Faced with such ambiguity, the police officer is not required to look
the other way and lose the opportunity for further investigation. See State v. King, 175
Wis.2d 146, 154, 499 N.W.2d 190, 193 (Ct. App. 1993). Instead, the officer may temporarily detain the individual in
order to maintain the status quo while obtaining more information to resolve
the situation. See Goebel,
103 Wis.2d at 211, 307 N.W.2d at 919.
Although presenting
different facts, our holding in this case is largely influenced by State
v. Griffin, 183 Wis.2d 327, 515 N.W.2d 535 (Ct. App.), cert. denied,
115 S. Ct. 363 (1994). There, the
police stopped a motor vehicle without license plates but bearing a sign
“license applied for.” The court of
appeals held that the stopping of such a vehicle and the detention of the
operator were allowed pursuant to § 968.24, Stats.,
because the operation of such a vehicle might violate the Wisconsin law which
requires vehicle registration and display of registration plates. See Griffin, 183 Wis.2d
at 331-34, 515 N.W.2d at 537-38.
“License applied for”
signs are commonly displayed by persons who have recently purchased a vehicle
and paid the registration fee, but have not yet received the required license
plates. Nonetheless, citing the Anderson
proposition that “police officers are not required to rule out the possibility
of innocent behavior,” Anderson, 155 Wis.2d at 84, 454 N.W.2d at
766, the Griffin court concluded that the police had a specific
and articulable basis for stopping the vehicle. Griffin, 183 Wis.2d at 333-34, 515 N.W.2d at
538. We believe that the odds of illegal
behavior associated with the operation of the vehicle in Griffin
were far less than those presented by Murley's conduct in this case. As such, we are compelled to affirm the
trial court's ruling.
By the Court.—Judgment
affirmed.
This opinion will not be
published. See Rule 809.23(1)(b)4, Stats.

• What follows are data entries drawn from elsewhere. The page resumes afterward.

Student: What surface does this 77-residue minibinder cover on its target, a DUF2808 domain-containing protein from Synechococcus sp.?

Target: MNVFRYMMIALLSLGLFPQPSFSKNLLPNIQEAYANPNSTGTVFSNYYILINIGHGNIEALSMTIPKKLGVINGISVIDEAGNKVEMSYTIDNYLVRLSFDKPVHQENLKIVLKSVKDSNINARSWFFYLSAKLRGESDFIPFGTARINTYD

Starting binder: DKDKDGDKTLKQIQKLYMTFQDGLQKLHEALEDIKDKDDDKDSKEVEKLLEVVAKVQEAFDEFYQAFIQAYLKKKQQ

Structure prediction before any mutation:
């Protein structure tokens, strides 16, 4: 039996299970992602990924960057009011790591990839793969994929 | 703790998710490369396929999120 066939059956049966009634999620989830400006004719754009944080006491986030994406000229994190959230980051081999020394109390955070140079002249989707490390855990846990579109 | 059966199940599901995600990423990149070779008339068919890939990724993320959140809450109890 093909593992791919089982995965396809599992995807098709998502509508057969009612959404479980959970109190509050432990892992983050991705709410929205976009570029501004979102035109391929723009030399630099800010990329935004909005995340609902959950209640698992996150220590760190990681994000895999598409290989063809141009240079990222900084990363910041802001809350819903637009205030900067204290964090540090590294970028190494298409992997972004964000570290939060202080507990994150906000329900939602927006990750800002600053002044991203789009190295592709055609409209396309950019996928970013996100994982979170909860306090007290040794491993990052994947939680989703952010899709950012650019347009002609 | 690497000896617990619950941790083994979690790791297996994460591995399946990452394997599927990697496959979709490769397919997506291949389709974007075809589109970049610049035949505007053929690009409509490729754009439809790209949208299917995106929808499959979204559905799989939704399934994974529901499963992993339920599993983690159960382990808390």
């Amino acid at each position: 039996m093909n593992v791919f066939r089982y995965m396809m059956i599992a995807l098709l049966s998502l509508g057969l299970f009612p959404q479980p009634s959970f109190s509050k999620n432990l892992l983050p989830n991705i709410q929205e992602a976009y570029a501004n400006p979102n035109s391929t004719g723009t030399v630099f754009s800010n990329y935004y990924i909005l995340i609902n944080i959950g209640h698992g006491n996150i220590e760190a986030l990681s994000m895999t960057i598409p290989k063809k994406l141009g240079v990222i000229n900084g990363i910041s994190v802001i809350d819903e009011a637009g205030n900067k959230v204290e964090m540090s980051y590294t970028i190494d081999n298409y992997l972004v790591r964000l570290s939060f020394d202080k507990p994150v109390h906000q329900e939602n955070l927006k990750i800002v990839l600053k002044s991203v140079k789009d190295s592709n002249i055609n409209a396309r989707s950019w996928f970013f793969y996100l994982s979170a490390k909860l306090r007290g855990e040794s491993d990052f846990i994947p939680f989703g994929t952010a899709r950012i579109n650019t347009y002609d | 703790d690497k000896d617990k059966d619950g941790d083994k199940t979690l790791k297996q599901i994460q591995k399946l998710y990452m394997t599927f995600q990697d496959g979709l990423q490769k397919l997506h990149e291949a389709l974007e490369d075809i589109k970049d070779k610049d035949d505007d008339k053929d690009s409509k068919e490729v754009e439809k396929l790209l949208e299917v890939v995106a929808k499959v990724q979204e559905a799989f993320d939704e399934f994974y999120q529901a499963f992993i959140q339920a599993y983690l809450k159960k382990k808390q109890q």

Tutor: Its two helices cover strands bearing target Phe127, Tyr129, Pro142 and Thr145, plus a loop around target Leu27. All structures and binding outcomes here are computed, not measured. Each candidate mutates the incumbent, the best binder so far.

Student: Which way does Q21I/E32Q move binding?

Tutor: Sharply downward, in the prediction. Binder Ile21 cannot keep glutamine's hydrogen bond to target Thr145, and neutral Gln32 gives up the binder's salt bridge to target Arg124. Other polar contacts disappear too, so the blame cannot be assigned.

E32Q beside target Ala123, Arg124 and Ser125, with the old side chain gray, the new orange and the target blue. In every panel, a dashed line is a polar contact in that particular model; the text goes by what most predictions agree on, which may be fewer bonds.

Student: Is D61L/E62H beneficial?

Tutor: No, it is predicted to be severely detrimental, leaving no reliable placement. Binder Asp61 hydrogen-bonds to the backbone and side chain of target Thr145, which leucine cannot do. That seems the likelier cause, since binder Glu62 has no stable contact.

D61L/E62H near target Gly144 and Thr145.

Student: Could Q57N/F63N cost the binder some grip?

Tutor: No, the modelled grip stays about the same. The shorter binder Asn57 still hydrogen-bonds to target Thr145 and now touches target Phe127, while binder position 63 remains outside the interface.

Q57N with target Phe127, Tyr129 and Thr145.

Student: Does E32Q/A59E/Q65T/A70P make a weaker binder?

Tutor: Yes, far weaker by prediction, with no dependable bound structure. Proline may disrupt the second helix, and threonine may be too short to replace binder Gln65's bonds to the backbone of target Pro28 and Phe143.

[1] We disagree with Murley's contention that the officer must articulate in his or her testimony the particular crime or crimes suspected. Murley cites no authority for this proposition and we know of none. Here, Delker testified that he stopped Murley to investigate the suspicious activity which he had witnessed. Under the circumstances of this case, we deem that testimony sufficient.